В свое время он был всего лишь заурядным гимнастом и наездником. Но потом вдруг осознал свое внутреннее призвание и стал клоуном.
Он был хорошим клоуном.
Он тоже был любимцем публики и потому до сих пор считал это первым признаком настоящего артиста.
— Публика всегда права, — говаривал он. — Критики еще могут ошибаться, но не публика. Она пальцем попробует… вот так — и сразу почувствует, где искра.
Он был весьма изящным юношей в те времена. Теперь это было толстопузое, лысое существо с двойным подбородком, навощенными усами, гвоздикой в петлице, на лице — озабоченное выражение пунктуального делового человека, который всегда спешит и всегда решает какие-то необычные, жизненно важные вопросы.
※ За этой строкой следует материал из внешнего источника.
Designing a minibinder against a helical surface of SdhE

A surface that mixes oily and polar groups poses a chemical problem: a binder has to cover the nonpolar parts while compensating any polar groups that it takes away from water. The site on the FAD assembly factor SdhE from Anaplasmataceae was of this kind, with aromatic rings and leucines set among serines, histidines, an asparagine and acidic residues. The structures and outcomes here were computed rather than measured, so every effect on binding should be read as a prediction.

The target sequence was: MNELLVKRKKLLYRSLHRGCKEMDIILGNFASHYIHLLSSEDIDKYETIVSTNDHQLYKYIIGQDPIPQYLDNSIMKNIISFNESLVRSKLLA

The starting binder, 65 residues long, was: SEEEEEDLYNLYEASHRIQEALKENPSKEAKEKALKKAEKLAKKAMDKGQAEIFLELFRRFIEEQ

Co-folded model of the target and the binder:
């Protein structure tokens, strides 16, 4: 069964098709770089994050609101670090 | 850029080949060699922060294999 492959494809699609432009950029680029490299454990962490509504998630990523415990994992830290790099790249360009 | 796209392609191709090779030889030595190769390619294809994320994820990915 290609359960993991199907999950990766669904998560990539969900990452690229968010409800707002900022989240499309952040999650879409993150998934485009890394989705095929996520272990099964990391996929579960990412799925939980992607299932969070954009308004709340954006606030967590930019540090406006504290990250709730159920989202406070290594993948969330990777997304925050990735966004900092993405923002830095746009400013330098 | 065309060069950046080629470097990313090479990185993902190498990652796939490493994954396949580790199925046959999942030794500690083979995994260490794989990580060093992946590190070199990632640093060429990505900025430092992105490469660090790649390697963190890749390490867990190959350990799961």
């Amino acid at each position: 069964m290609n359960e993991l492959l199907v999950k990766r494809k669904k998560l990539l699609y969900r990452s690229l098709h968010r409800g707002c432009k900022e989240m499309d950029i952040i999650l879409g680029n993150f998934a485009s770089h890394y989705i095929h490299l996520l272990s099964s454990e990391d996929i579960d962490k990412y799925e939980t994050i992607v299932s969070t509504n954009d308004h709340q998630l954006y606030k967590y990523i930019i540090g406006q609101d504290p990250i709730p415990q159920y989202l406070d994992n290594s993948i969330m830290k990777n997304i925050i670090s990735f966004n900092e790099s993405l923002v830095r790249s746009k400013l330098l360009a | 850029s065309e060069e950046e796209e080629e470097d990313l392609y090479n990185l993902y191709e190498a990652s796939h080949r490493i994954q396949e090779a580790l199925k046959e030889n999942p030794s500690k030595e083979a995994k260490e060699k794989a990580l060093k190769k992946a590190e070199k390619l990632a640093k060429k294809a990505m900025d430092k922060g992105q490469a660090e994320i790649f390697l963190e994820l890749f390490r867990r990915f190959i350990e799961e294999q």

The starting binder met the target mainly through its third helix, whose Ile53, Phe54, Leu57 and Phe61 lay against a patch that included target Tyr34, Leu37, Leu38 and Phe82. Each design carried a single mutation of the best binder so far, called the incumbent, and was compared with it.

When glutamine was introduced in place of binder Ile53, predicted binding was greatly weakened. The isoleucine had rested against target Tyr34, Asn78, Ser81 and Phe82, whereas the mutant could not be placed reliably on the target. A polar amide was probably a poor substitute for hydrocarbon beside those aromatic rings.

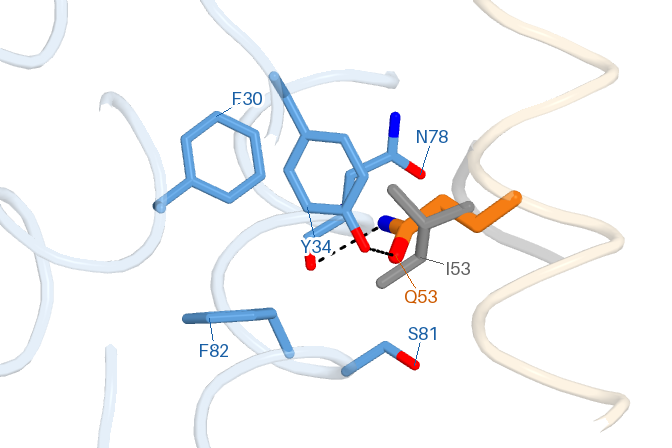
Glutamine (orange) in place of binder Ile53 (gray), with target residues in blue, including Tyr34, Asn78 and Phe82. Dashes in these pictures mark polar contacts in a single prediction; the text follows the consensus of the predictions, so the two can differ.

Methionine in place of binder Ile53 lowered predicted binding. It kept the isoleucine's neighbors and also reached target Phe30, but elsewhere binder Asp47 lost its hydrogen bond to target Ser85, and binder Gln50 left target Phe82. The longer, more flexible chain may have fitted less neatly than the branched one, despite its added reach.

— Суровая необходимость, тяжелые материальные условия, — было у него обыкновение говорить подчиненным со вздохом. — Они вынудили меня стать директором. Мне пришлось принести себя в жертву. Но, слава богу, несмотря на теперешнее мое положение, я никогда не отдавался в рабство материальному и не мог забыть своего истинного призвания.
Выступал он теперь лишь изредка, да и в этом случае только как наездник, на спине какого-ни-будь очень породистого скакуна, который уже сам по себе был зрелищем. Делал он это как бы для забавы и чтобы показать своим старым поклонникам, что он еще существует и в нем еще жив прежний артист.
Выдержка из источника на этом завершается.